Work instruction → Wherever "higher" appears in a line of the listing, report that line.

++++++

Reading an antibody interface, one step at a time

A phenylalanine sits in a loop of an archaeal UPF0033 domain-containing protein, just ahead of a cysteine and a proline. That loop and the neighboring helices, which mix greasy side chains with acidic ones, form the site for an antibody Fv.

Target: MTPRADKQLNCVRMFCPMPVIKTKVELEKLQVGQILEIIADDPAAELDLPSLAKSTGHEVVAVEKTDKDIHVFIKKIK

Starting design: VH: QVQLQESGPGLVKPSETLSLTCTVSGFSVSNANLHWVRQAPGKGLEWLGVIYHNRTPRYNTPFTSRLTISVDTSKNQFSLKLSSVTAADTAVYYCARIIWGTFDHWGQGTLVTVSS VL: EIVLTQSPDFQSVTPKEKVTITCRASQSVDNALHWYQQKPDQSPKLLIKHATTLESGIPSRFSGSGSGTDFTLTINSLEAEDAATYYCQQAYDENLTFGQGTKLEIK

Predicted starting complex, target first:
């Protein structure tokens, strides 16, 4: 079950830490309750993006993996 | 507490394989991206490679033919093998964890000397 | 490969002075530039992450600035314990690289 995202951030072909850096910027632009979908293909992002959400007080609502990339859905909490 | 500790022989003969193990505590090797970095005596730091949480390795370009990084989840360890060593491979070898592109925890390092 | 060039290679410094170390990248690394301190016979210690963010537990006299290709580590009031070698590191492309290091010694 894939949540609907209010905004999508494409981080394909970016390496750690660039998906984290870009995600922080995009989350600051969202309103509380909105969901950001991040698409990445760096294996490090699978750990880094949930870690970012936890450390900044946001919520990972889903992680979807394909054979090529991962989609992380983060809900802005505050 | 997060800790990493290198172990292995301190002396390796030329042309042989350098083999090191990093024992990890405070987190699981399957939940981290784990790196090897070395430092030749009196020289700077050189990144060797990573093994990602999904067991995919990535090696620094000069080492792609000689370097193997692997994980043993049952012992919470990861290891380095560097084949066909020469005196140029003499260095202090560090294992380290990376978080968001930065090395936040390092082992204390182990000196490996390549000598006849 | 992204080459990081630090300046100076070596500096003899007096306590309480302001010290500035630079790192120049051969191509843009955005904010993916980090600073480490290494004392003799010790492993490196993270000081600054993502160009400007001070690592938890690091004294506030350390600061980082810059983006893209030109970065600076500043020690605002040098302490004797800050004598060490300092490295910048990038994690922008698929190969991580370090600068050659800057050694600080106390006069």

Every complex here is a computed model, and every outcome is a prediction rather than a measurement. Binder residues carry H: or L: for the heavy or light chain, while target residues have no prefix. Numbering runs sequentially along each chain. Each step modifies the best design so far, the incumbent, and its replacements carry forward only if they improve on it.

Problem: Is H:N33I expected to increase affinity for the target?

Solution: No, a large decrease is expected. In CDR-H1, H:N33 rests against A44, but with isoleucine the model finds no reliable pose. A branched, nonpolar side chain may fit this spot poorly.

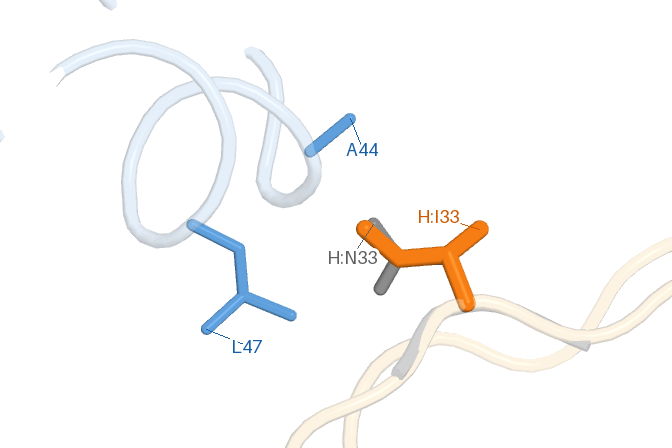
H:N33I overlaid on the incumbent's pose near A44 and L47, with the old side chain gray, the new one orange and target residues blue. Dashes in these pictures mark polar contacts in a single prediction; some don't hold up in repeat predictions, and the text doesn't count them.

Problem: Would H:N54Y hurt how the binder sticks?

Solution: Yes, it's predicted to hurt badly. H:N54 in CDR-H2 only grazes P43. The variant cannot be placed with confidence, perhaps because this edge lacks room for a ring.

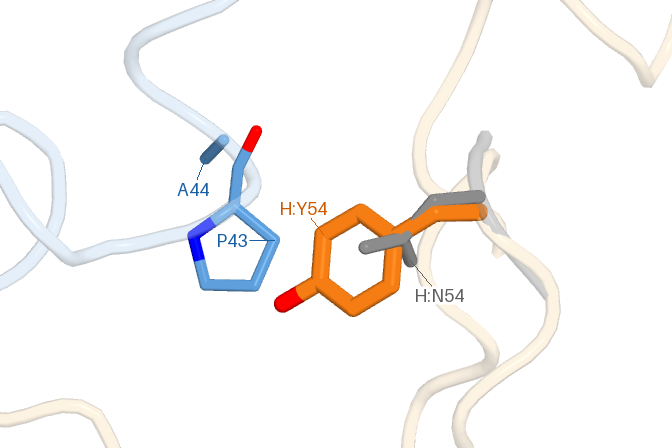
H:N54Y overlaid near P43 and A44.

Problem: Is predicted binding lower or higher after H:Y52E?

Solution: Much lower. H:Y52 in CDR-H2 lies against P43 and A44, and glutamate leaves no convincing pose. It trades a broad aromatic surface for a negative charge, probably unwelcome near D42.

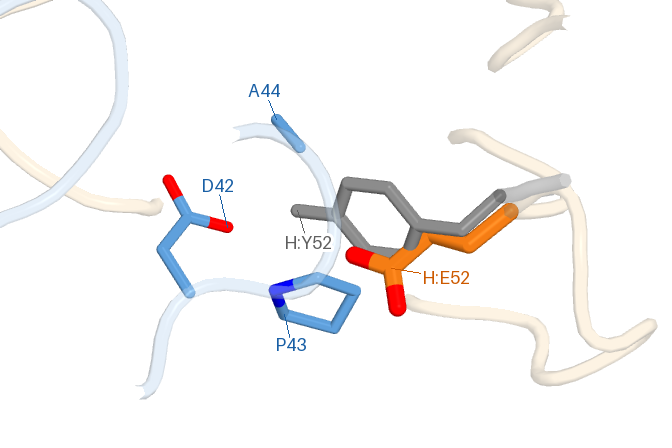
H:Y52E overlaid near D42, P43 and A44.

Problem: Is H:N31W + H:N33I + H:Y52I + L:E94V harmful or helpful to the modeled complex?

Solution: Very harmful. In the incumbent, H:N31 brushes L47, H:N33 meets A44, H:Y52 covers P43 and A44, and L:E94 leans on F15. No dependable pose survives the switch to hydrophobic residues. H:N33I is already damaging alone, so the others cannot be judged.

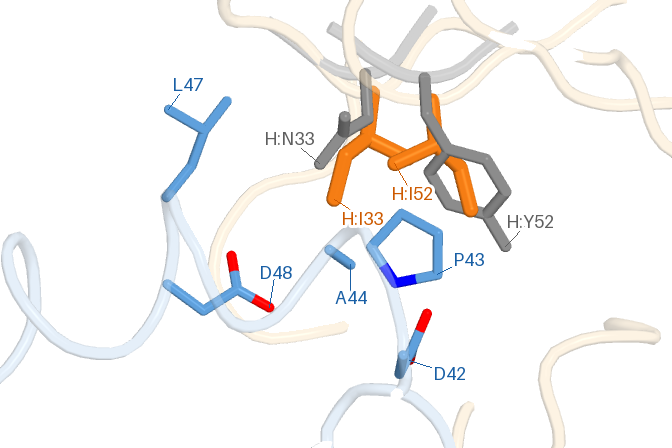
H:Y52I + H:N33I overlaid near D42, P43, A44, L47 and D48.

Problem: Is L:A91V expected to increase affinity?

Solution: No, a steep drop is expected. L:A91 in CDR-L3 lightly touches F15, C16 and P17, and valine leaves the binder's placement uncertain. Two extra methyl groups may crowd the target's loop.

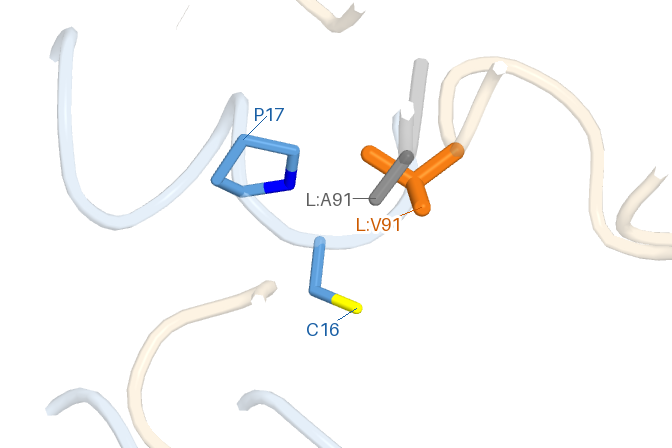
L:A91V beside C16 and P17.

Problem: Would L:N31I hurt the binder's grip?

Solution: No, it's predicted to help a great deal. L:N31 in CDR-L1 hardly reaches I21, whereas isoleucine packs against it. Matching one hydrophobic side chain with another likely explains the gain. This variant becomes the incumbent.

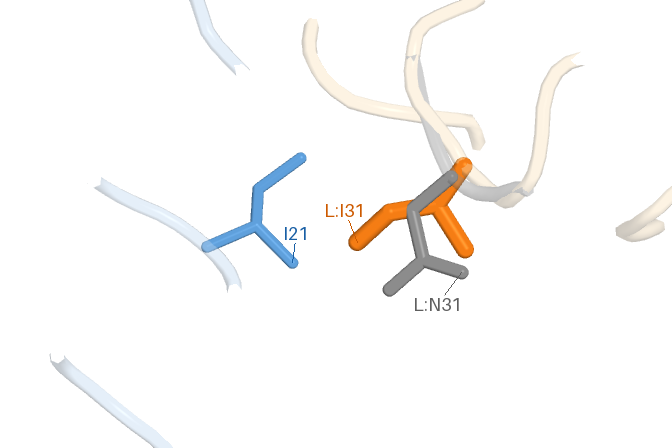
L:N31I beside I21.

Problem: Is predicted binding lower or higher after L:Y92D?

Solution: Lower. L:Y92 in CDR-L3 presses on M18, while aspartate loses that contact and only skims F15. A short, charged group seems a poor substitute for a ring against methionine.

++++++

Solution to this exercise →
Problem: Is predicted binding lower or higher after H:Y52E?
Problem: Is predicted binding lower or higher after L:Y92D?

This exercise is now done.